Diagnosed in late January with metastatic breast cancer: spine, ribs, pelvis, shoulder blades, spleen, liver. It can be managed but, at this point, not cured. I will have good days and bad days. This is a big mountain I’m climbing with no summit.

Rules of Engagement:

Do not ask me, “How’s YOUR cancer?” (I’m not taking possession of these wayward cells. I’m trying to get RID of them.) DO say, “How’re you doing?” “What are they doing for you?” I’ll give you as much detail as you’d like or no detail at all.

Do not ask me how long I have to live. (I don’t know. IBrance is only 6 years old. )

DON’T say: It’s God’s will. God doesn’t give us more than we can handle.

DO send cards, texts, emails, phone calls.

DO tell me about your trips and adventures.

Be prepared for hearing how shitty I feel and don’t try to fix it. (They keep telling me I’ll feel better.)
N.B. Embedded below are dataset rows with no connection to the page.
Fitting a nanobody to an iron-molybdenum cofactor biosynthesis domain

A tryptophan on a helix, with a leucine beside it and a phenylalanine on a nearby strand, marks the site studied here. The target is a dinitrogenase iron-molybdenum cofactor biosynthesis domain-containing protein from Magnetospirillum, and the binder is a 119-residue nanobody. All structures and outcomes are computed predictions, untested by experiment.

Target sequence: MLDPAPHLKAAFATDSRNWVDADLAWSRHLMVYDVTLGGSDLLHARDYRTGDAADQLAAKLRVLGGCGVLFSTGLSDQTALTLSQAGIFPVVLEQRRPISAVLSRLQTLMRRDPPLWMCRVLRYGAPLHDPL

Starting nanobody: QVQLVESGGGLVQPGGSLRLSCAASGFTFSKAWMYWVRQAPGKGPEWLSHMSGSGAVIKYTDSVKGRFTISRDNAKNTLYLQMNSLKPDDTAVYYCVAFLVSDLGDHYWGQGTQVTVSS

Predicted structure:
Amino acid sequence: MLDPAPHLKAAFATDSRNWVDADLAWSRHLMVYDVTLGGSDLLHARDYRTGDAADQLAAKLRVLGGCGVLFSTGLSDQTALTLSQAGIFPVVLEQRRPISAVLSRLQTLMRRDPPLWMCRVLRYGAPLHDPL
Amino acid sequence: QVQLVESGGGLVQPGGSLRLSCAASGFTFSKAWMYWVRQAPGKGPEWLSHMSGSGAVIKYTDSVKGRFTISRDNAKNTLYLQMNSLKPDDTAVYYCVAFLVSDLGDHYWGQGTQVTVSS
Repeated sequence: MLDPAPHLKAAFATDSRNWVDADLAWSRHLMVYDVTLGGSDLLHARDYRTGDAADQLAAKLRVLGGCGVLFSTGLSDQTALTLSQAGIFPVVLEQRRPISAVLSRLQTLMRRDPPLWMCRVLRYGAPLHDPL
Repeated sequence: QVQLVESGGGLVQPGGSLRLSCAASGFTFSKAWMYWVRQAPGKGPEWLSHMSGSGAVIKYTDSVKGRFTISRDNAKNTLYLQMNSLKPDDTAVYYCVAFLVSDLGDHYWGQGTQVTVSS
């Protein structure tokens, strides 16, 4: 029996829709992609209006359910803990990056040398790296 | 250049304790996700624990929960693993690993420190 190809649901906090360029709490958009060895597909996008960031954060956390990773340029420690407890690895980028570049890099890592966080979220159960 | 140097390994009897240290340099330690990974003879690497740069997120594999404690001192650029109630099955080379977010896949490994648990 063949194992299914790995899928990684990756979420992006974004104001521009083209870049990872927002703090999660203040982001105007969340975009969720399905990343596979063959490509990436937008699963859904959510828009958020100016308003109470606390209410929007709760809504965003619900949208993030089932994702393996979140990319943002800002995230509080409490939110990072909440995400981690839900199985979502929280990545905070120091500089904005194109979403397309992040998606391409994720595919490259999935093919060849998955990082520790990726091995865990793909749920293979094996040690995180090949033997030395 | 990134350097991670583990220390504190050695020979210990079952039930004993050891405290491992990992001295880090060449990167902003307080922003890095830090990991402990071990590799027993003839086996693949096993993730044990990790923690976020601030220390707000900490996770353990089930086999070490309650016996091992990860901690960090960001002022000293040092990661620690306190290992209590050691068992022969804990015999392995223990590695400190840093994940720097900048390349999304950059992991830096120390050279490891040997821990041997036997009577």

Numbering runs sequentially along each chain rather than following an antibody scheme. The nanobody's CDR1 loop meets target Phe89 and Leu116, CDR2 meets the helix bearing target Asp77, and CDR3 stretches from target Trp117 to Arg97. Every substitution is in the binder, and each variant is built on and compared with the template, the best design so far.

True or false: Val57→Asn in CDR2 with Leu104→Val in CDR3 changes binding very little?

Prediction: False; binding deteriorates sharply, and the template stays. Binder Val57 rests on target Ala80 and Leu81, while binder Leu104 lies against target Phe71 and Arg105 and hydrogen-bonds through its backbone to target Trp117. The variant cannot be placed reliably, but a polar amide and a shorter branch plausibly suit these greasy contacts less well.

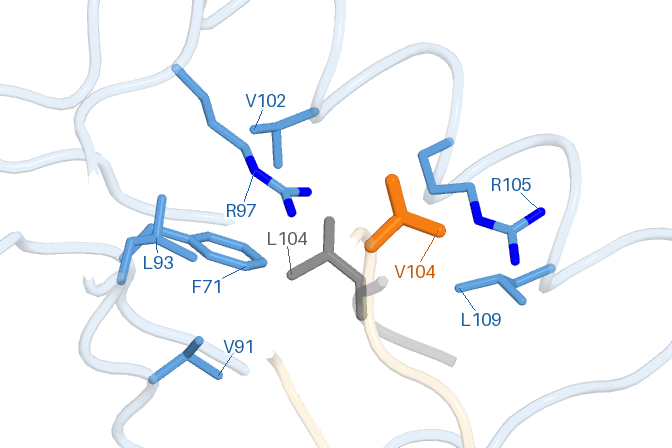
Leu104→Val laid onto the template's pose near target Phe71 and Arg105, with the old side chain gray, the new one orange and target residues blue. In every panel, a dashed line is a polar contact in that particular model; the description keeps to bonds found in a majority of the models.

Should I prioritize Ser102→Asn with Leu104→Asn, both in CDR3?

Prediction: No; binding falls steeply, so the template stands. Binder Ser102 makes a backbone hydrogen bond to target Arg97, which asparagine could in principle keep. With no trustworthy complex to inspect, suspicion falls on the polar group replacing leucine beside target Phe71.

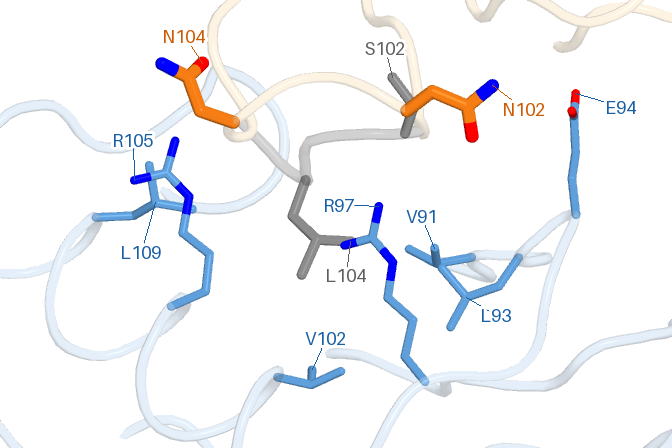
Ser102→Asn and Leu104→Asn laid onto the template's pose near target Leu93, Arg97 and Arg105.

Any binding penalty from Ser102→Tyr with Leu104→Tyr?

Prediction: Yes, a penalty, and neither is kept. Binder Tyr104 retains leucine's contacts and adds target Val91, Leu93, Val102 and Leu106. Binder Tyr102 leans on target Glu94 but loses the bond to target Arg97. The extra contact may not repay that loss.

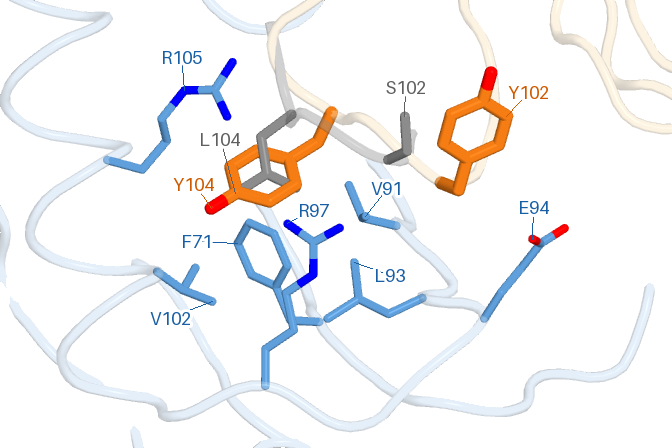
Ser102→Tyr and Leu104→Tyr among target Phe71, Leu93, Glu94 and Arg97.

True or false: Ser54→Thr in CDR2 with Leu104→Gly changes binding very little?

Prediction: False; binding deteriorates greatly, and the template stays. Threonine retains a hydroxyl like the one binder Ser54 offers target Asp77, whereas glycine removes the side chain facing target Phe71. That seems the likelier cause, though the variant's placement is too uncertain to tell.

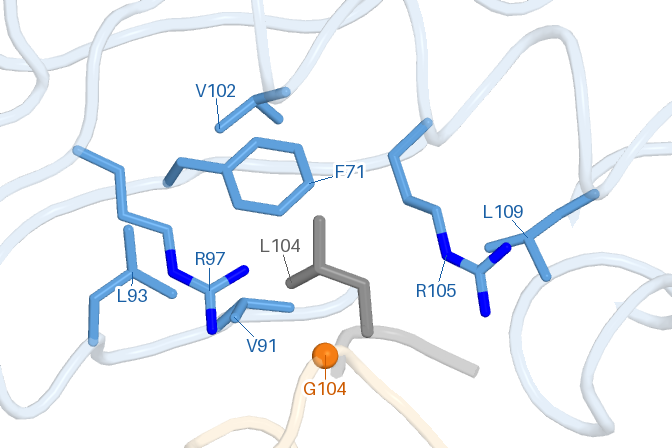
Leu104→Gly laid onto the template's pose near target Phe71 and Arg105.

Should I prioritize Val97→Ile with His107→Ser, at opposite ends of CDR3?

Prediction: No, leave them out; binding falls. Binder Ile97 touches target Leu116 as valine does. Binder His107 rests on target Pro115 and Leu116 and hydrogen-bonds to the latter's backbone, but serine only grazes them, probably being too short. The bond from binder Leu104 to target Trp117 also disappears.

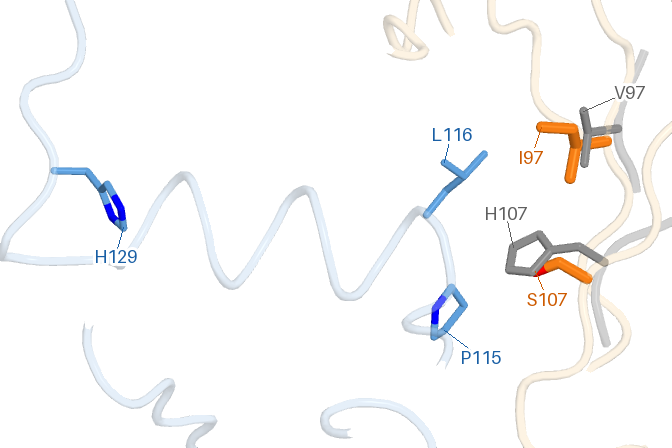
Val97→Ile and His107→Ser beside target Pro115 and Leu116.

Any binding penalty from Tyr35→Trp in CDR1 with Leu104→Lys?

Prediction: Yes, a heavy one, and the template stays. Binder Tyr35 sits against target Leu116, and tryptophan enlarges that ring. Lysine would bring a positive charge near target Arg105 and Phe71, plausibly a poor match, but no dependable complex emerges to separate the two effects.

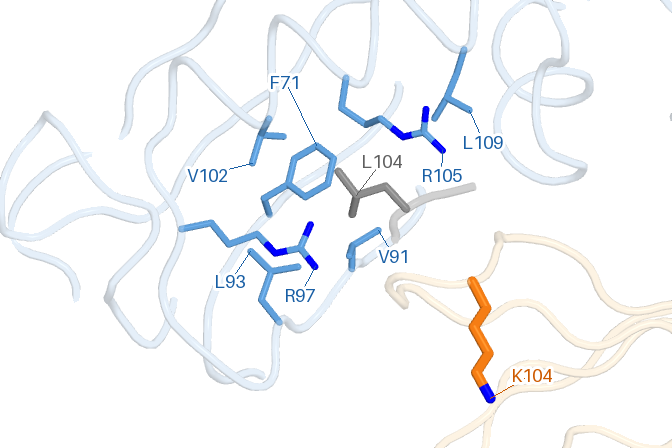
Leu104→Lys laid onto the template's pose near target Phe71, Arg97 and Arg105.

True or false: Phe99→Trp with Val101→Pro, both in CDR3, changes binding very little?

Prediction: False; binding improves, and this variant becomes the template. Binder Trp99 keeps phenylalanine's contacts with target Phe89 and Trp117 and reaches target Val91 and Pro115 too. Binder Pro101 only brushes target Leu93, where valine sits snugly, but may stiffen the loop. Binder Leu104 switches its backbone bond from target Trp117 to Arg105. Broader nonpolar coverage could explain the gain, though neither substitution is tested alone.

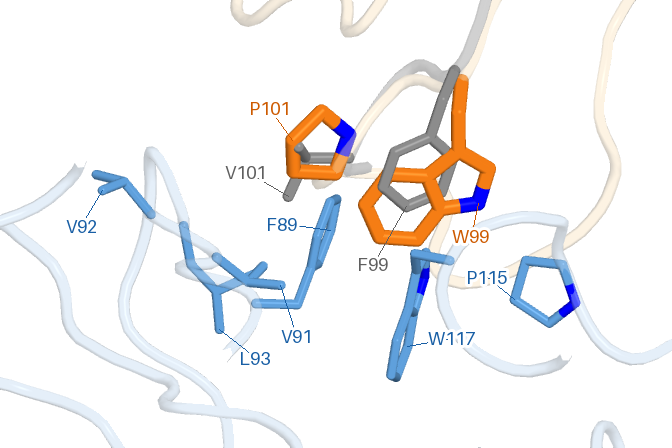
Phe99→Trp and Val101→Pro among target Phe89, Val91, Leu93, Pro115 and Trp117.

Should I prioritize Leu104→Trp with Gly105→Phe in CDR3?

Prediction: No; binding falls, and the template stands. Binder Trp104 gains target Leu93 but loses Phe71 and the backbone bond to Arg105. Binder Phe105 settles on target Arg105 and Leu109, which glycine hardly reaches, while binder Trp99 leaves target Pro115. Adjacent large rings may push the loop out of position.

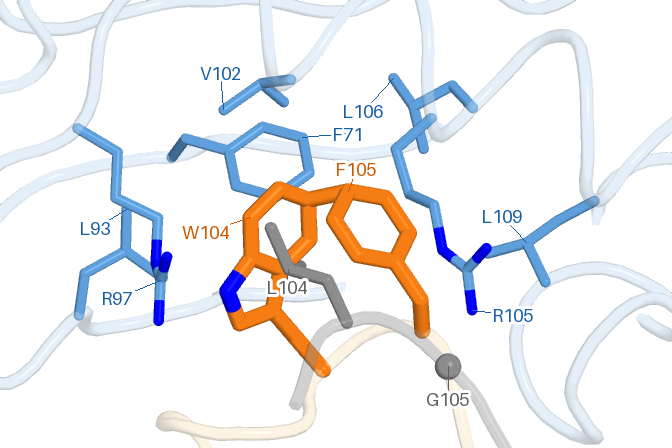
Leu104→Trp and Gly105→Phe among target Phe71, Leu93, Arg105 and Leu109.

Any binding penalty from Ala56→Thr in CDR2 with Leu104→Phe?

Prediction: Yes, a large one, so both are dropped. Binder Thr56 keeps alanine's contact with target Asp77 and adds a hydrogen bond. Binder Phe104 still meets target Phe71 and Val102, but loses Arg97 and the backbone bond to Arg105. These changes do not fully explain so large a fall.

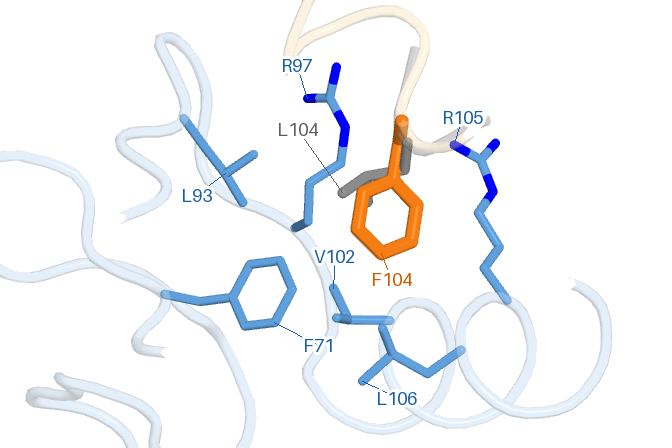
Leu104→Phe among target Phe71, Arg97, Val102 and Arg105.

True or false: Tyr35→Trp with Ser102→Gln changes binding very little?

DO let me cry if I need to cry. Hugs are welcome.

DO ask if there’s anything you can do. Mostly staying in touch is the best medicine.

I thought I kicked breast cancer 20 years ago with a mastectomy, chemo, and radiation. Apparently, at least one cell survived and has decided to party. I’ve lead a very healthy active life since my initial “cure” and this diagnosis has filled me with shock, sadness, and a bit of anger.

Scans, tests, and a liver biopsy later, I’m on an Estrogen blocker and IBrance, a cell cycle disrupter for E+, Her2 – disseminated breast cancer. I recently had my spine radiated for 2 weeks to remove the ice pick of pain out of my back. Unfortunately, my throat was in the way and now I can hardly eat or drink. Imagine Chernobyl in your esophagus. I’m getting an IV of fluids here as I type.

My doc is wonderful. She remains “optimistic” and says I have years. I want at least 30.

My husband, Rick, says that our failed attempt at Lucy’s Footpass in Kings Canyon last August cannot be my last backpack trip, although there’s a spot in my pelvis where a screw tip for my titanium hip will have to be radiated, and grow new bone first. The Grand Canyon rafting trip is off. Doc doesn’t want me breaking vertebrae in the bottom of the canyon. Darn.

While calls, cards, emails, and texts are my lifeline of connectivity, this will be a good place for current updates and insights on my journey – medically, emotionally, and spiritually. I told God during the initial bout that I was willing to learn ALL the lessons I needed to because I was NOT going to do this again. Well, apparently there is more to learn. Follow along. It’s gonna take a village.